The most important issues involve privacy, KYC, etc. If institutions acknowledge Bitcoin as a form of currency—besides or instead of viewing it as an investment tool—then the rationale for allowing greater degrees of privacy becomes more compelling. But if the dialogue in the U.S. now emphasizes store of value investment strategies, it becomes difficult to oppose regulators imposing stricter KYC requirements.
After all, these investment institutions take compliance with these rules for granted, and they have no loss to support such monitoring. (If consumer demand is as strong as some financial institutions suggest, they can still make a lot of profits even at the lows of a bear market.)
This is not good news for millions who hope the Bitcoin protocol becomes a financial tool or for those who wish to transfer funds safely under oppressive regimes.

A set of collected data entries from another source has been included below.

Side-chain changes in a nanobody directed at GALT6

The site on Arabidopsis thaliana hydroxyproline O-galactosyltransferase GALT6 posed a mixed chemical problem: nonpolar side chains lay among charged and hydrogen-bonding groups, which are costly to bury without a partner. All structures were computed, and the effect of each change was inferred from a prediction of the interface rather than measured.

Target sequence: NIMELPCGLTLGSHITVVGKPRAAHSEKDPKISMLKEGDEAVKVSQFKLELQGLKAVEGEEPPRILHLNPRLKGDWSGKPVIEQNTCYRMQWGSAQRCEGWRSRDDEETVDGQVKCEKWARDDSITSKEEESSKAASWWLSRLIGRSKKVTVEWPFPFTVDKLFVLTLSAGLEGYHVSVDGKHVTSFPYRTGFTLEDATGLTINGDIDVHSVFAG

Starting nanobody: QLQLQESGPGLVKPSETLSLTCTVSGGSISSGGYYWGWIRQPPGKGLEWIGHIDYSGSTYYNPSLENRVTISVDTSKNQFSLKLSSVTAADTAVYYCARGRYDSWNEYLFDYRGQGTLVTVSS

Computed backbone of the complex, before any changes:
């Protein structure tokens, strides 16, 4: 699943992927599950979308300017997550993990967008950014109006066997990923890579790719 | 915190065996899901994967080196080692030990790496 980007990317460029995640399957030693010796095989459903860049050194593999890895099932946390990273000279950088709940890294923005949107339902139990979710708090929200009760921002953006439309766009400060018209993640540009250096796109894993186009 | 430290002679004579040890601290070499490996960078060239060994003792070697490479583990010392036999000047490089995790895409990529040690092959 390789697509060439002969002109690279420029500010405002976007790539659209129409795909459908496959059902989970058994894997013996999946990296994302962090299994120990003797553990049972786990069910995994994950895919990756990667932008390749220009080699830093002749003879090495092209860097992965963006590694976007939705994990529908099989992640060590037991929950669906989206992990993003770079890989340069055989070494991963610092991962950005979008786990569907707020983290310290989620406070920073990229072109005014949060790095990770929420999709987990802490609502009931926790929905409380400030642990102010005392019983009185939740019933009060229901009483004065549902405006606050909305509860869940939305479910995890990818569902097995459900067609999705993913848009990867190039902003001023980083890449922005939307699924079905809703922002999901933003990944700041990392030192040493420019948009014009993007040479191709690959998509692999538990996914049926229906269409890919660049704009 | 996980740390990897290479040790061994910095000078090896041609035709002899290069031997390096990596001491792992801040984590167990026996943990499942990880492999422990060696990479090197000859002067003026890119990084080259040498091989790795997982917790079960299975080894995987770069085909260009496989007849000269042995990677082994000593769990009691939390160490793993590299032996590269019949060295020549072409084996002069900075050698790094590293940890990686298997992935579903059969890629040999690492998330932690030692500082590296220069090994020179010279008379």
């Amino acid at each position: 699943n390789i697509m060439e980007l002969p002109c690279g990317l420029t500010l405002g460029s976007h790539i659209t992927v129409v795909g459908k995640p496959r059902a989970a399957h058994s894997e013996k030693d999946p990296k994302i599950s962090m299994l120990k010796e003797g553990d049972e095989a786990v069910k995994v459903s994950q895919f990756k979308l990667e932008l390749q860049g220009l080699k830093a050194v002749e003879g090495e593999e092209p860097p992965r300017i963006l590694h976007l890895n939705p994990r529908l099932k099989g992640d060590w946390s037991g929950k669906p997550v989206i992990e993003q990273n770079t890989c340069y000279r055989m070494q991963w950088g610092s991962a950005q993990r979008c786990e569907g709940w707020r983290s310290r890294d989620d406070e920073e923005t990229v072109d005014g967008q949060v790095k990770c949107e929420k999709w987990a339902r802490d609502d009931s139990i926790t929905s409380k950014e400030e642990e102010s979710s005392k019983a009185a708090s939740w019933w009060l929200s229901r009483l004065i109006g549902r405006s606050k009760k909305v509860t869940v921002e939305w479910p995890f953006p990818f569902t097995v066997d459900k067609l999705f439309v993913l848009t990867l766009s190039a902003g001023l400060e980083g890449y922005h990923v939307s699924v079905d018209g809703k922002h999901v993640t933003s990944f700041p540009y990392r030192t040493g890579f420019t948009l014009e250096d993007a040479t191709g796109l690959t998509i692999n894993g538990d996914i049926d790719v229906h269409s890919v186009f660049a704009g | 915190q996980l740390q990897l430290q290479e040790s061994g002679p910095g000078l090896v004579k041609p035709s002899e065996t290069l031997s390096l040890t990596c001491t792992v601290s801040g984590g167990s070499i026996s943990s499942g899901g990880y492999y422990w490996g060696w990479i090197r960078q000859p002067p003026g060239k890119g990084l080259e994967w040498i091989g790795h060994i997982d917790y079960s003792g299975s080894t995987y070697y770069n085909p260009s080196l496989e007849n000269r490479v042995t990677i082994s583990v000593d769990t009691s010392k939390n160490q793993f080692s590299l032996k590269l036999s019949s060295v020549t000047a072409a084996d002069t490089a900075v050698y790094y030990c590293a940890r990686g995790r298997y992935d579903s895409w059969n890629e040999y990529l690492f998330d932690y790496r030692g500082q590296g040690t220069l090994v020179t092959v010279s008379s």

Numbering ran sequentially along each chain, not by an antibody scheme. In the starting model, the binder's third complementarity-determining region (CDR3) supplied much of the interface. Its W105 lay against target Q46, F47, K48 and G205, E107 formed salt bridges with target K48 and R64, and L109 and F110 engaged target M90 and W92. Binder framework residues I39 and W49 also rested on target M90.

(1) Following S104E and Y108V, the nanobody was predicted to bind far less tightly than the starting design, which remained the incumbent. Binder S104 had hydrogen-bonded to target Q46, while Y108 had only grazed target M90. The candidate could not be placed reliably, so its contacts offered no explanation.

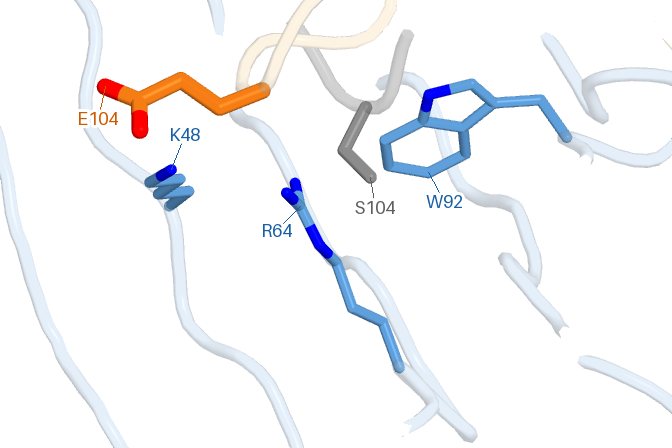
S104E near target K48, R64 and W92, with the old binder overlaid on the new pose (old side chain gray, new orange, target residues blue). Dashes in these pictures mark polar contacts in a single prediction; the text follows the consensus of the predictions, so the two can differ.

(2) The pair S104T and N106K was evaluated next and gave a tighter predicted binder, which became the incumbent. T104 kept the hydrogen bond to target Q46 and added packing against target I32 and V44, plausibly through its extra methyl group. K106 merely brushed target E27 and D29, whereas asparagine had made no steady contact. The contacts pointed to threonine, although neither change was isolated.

It is also not good news for a new generation of developers committed to building Bitcoin-based tokens, such as the Taproot Wizards project, which builds similar non-fungible tokens (NFTs) based on the Ordinals protocol, or the new BRC-20 tokens. KYC conducted at the exchange level hinders the global mainstream impact of these innovative projects, especially if initiatives like the Financial Action Task Force's cryptocurrency "travel rule" find indirect ways to enforce reporting for self-custodied wallets.
Let's take a deep breath. In the words of those who see Bitcoin as the "honey badger of money," ultimately, "Bitcoin doesn't care." Regardless of what actions Washington or Wall Street take regarding its investment and token trading, the network will continue to run, block after block being mined.
The Bitcoin protocol is unstoppable. In fact, if the ETF is approved and mainstream investment flows into Bitcoin, this will drive up prices and attract more hash power into the mining network, making the cost security concept behind the Bitcoin protocol—its essence of "unstoppability"—even stronger.
Faced with this open-source, unstoppable, and uncensorable protocol, innovators will continue to do what they have always done: innovate. Therefore, there will inevitably be solutions to all of this. New methods will emerge that will engage in all other Bitcoin application scenarios without being constrained by Washington and Wall Street regulations.